In Breda they have been familiar with the supposed advantages of the City model for years. NAC entered into a partnership with the club from Manchester in 2016. He invested in the training complex and sent a handful of rental players to Breda every summer, including trendsetters such as creative midfielder Manu García, attacker Thierry Ambrose and defender José Angeliño. NAC only had to pay board and lodging, the salaries were paid by City.

However, the euphoria was short-lived. Other City mercenaries turned out to be much less good, sometimes even downright bad. But NAC did have a best-efforts obligation to set up borrowed players for at least half the number of playing minutes in the Eredivisie, against even three-quarters of the available playing time in the Eerste Divisie, where the club soon ended up. The ‘dream’, as the then general manager of NAC called it at the start of the collaboration, to see the big stars from the Champions League play in the NAC stadium, remained just that: a dream. Last summer, the five-year deal with City expired, it was not renewed.

scare

A deal with City is therefore no guarantee of sporting success, NAC supporters know. This image is confirmed by a look across the border, at City satellites SK Lommel and Troyes. The latter is fifteenth in the French Ligue 1 and is not yet safe from relegation. Lommel, who was incorporated by CFG in the summer of 2020, is penultimate at the second level in Belgium and has worn out three trainers this season. Chairman Paul Kerkhofs said in an interview last year that City has plans for a smaller stadium and mainly wants to focus on the “digital experience” for people who watch matches at home.

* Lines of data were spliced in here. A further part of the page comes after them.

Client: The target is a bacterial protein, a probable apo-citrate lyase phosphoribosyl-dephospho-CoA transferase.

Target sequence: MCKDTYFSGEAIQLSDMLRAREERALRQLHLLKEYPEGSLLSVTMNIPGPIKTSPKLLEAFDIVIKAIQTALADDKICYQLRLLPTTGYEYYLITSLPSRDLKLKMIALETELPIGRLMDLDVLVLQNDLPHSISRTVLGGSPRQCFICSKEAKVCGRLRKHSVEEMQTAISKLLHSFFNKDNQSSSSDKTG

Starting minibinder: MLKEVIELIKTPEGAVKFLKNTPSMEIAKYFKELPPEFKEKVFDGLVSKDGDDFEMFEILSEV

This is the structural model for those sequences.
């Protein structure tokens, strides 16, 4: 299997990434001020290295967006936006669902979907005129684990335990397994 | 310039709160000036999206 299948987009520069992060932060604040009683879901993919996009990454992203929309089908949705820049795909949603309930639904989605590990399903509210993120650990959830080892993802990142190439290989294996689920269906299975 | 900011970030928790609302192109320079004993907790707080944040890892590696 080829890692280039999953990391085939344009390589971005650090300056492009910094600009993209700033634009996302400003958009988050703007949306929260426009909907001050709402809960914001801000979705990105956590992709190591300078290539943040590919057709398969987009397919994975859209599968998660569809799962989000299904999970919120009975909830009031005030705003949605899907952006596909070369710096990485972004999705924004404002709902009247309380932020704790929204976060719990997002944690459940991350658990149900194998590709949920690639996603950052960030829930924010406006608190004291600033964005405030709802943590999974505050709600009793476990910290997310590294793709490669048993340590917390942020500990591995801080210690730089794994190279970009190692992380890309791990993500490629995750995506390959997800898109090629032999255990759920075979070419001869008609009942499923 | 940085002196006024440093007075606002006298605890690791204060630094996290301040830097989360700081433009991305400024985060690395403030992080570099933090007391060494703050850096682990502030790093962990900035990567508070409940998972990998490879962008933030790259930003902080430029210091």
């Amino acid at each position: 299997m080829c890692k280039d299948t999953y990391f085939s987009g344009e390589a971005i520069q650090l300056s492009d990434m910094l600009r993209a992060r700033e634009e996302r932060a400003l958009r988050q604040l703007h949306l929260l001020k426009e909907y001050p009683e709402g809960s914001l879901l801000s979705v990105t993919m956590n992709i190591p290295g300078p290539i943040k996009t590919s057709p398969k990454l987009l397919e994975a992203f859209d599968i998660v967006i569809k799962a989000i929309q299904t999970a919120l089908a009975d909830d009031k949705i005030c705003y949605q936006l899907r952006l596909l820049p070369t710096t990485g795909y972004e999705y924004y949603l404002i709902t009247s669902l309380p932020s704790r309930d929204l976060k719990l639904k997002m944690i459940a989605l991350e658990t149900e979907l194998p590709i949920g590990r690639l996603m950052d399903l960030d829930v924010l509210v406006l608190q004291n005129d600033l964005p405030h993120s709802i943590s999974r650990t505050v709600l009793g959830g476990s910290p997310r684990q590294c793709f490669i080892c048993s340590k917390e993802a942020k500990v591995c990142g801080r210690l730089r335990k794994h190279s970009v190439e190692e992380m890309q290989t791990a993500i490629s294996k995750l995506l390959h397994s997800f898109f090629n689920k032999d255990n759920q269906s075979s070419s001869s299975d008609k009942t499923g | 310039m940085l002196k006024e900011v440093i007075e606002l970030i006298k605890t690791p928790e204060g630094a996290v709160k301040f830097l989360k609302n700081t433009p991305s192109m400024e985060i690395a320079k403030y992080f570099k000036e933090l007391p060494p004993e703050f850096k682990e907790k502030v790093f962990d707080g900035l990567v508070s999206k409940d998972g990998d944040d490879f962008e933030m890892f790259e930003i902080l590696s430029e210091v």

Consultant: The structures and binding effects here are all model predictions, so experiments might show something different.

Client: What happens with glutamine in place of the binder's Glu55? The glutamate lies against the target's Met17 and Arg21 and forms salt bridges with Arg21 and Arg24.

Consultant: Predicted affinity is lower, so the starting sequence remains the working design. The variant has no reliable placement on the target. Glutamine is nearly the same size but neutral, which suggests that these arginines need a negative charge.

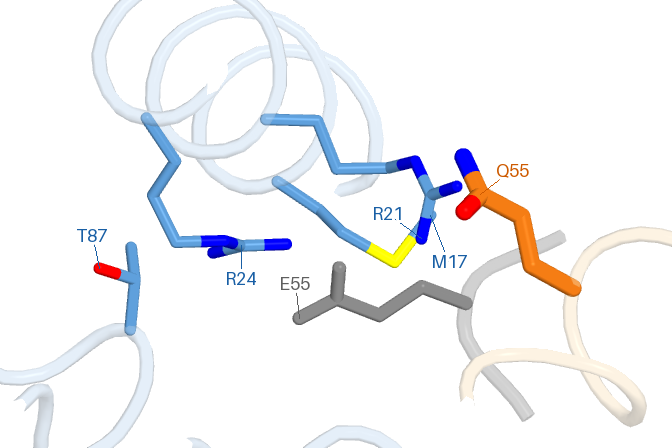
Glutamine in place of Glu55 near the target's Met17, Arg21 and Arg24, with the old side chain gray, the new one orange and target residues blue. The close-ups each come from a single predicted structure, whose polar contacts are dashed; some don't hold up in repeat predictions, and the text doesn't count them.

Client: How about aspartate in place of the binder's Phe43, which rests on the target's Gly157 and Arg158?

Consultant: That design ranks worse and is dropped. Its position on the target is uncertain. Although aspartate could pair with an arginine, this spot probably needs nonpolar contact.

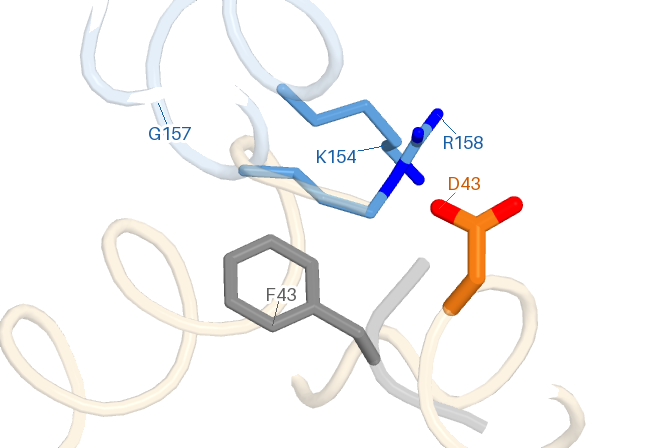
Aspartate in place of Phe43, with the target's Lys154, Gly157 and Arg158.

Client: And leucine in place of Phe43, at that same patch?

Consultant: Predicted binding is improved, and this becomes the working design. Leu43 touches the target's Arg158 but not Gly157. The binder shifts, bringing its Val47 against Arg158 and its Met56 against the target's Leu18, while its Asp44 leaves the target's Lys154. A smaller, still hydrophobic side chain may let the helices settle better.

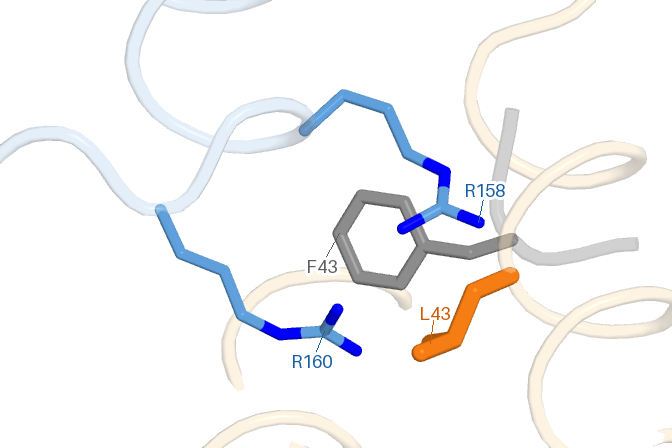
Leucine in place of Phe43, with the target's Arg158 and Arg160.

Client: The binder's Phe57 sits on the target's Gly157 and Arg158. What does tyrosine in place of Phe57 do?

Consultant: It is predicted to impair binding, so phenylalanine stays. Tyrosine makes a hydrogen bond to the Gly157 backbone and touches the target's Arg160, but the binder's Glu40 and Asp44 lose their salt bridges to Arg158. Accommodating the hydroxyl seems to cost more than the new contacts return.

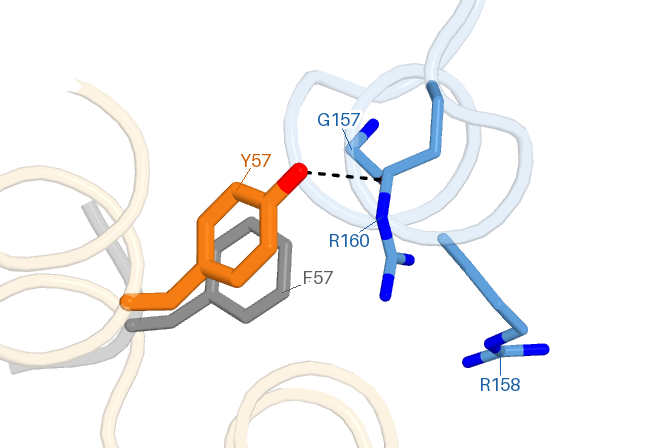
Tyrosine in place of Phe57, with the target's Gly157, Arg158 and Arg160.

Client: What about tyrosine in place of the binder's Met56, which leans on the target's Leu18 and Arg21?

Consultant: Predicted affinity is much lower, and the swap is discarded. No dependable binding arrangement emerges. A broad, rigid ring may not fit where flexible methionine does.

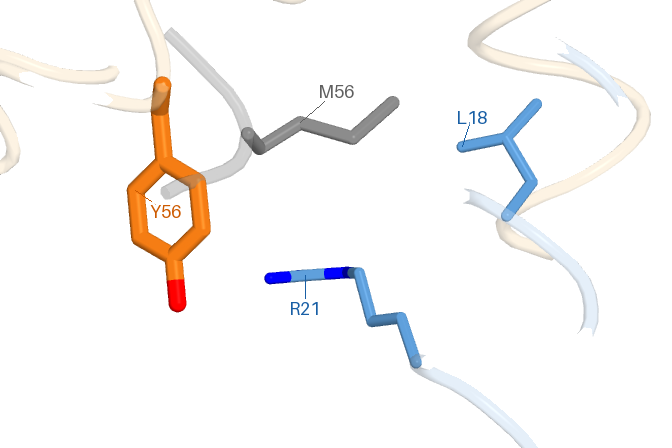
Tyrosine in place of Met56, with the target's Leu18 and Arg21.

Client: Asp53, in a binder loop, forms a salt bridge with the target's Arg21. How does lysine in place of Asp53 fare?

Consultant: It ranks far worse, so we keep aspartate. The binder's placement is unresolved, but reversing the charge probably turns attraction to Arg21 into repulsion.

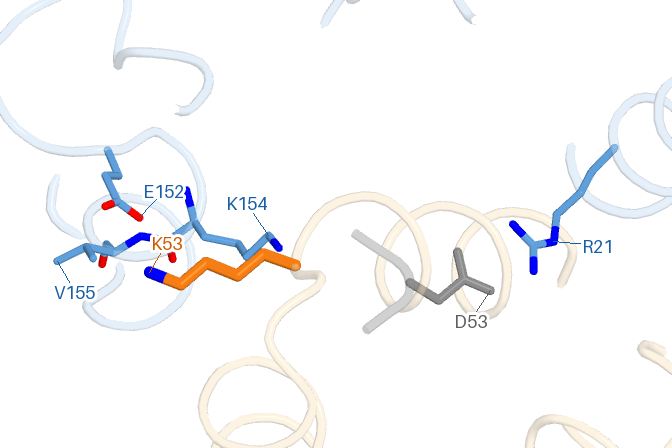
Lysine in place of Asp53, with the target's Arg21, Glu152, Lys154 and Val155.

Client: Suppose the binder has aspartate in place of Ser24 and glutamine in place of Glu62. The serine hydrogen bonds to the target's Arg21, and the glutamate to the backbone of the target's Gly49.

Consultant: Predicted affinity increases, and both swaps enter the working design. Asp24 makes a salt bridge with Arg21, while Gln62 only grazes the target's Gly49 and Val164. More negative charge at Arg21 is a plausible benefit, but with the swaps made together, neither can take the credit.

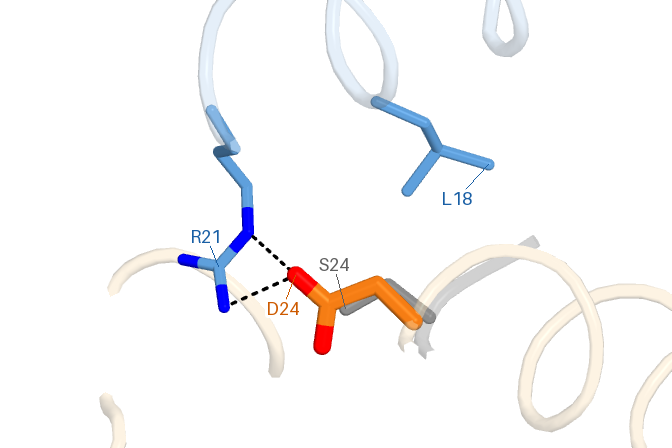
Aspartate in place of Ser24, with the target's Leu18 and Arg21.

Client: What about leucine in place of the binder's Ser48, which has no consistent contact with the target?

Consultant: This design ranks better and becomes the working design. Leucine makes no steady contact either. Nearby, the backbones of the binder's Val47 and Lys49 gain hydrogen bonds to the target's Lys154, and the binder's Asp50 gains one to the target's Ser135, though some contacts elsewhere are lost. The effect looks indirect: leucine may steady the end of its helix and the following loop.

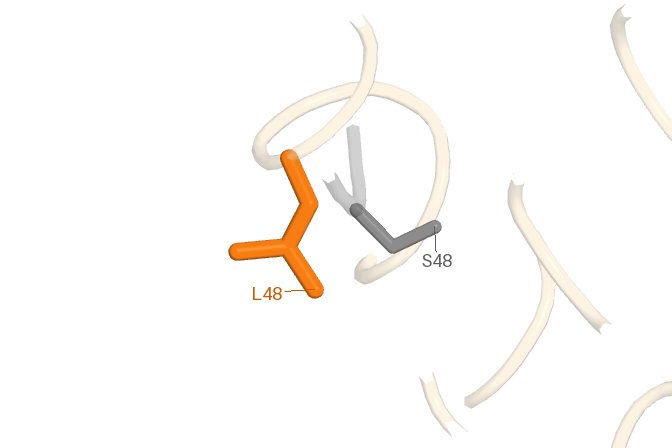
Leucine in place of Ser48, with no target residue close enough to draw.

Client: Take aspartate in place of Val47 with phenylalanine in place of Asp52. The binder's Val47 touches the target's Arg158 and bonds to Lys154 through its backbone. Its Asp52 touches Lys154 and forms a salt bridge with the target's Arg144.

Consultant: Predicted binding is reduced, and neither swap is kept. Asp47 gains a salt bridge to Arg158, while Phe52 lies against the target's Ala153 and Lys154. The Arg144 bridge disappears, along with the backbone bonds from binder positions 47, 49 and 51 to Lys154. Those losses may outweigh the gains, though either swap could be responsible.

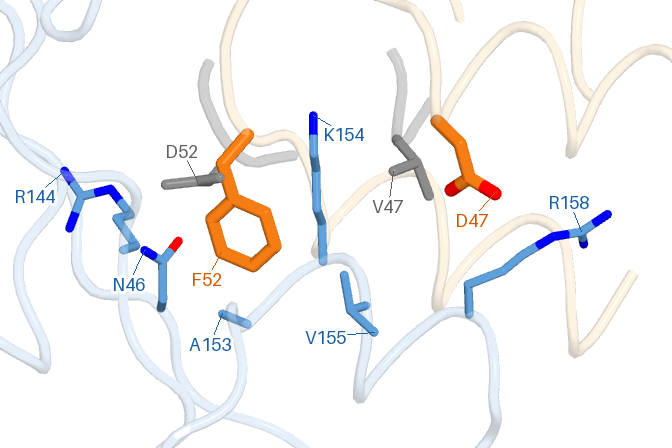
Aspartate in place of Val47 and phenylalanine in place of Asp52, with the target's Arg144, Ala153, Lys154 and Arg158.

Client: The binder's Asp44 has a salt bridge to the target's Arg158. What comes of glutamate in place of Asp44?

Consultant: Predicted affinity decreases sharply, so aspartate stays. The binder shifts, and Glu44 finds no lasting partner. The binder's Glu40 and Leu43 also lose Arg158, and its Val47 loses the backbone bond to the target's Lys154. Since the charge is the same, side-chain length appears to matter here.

It is a nightmare for fanatical NAC supporters, such as Levien den Boer. Despite the agreement between shareholders and City, he is hopeful that the deal will fail. Den Boer expects the Noad Foundation to reject the acquisition by CFG because it goes against everything NAC stands for, he says. Supporters and sponsors are already preparing an alternative offer. Karel Vrolijk, a local building contractor who was in the race to buy NAC before City came forward, also said he was still interested.

Den Boer: „I am already looking forward to the first home game after City has dropped out. The atmosphere in the stadium will then be electric.”